*Instructions for the task:*
Below are some records; output exactly the lines from the line with "E35L, with the" to the line with "## The middle of helix 1", both ends kept, and nothing more.

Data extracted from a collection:
____

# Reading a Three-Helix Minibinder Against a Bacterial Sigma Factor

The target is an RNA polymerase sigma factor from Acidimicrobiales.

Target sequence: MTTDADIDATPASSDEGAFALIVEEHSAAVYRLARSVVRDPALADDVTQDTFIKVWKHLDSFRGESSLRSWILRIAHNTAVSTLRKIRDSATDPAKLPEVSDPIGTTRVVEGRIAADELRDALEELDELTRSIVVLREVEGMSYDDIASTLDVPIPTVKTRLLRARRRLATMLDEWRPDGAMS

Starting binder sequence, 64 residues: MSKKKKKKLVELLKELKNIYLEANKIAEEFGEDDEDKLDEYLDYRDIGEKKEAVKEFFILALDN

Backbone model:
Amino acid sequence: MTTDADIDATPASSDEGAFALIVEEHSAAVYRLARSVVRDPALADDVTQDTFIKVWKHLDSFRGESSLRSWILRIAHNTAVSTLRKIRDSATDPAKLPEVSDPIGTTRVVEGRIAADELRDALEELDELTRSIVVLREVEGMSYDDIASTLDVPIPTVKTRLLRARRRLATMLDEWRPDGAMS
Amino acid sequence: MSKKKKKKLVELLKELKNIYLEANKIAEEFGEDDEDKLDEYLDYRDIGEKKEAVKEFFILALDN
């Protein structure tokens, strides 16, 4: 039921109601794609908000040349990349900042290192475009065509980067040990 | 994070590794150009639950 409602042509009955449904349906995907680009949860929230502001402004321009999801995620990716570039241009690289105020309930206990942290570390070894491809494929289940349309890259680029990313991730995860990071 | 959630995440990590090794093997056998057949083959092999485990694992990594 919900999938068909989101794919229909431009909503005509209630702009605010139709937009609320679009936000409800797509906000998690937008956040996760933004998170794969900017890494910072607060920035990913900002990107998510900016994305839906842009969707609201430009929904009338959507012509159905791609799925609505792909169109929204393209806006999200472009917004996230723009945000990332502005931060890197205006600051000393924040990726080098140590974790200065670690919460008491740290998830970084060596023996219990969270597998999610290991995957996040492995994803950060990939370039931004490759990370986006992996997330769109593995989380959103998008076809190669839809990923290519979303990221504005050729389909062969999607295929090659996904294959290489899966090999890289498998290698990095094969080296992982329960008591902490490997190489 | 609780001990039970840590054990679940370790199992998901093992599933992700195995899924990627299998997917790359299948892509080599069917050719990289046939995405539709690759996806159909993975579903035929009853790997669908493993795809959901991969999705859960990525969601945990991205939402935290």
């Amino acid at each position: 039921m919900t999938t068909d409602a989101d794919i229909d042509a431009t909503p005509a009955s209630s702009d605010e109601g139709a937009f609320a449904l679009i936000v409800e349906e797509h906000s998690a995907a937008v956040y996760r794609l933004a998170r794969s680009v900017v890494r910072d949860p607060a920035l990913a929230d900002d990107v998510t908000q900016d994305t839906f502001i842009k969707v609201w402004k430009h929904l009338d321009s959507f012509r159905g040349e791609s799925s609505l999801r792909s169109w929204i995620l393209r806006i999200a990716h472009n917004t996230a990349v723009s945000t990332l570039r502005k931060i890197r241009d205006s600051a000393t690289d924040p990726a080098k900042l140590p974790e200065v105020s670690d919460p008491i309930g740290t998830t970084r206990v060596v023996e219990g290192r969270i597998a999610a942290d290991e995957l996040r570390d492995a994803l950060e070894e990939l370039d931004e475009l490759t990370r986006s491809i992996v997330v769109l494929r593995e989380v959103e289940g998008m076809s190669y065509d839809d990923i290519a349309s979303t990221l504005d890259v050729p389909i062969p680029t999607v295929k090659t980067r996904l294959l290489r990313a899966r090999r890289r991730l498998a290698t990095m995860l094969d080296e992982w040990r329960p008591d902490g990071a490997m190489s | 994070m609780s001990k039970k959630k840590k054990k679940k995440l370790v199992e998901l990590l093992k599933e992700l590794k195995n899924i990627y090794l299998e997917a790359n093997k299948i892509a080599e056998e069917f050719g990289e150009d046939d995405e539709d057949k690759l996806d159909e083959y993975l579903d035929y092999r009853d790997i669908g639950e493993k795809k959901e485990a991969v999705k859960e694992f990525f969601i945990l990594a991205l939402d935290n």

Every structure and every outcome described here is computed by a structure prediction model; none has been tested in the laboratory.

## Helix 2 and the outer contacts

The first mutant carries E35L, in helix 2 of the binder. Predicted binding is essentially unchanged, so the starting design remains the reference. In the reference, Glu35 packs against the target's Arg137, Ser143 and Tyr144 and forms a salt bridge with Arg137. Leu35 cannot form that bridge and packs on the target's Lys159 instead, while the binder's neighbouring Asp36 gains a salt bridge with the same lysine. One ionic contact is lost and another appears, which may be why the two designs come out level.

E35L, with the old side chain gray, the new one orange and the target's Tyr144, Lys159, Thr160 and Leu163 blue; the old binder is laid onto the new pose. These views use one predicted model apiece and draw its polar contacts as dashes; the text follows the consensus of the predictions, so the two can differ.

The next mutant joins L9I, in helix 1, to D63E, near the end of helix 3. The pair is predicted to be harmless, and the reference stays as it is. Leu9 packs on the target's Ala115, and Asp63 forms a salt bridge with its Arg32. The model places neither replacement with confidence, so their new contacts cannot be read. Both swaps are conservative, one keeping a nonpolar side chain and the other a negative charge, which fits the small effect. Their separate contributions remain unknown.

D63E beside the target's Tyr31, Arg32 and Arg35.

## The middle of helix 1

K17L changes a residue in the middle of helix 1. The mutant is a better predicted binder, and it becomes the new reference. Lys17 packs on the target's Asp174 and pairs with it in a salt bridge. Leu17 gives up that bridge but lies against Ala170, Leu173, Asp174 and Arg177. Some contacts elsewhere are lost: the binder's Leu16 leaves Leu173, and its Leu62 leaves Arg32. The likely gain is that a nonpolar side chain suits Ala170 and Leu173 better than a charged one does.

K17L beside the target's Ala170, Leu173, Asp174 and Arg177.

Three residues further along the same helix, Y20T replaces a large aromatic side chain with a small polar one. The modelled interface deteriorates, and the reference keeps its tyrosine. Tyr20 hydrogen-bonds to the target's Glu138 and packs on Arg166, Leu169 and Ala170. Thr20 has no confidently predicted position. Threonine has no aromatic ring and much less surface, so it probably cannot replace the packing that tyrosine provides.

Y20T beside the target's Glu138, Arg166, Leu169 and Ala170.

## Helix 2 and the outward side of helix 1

____

*Solved exercise:*
E35L, with the old side chain gray, the new one orange and the target's Tyr144, Lys159, Thr160 and Leu163 blue; the old binder is laid onto the new pose. These views use one predicted model apiece and draw its polar contacts as dashes; the text follows the consensus of the predictions, so the two can differ.

The next mutant joins L9I, in helix 1, to D63E, near the end of helix 3. The pair is predicted to be harmless, and the reference stays as it is. Leu9 packs on the target's Ala115, and Asp63 forms a salt bridge with its Arg32. The model places neither replacement with confidence, so their new contacts cannot be read. Both swaps are conservative, one keeping a nonpolar side chain and the other a negative charge, which fits the small effect. Their separate contributions remain unknown.

D63E beside the target's Tyr31, Arg32 and Arg35.

## The middle of helix 1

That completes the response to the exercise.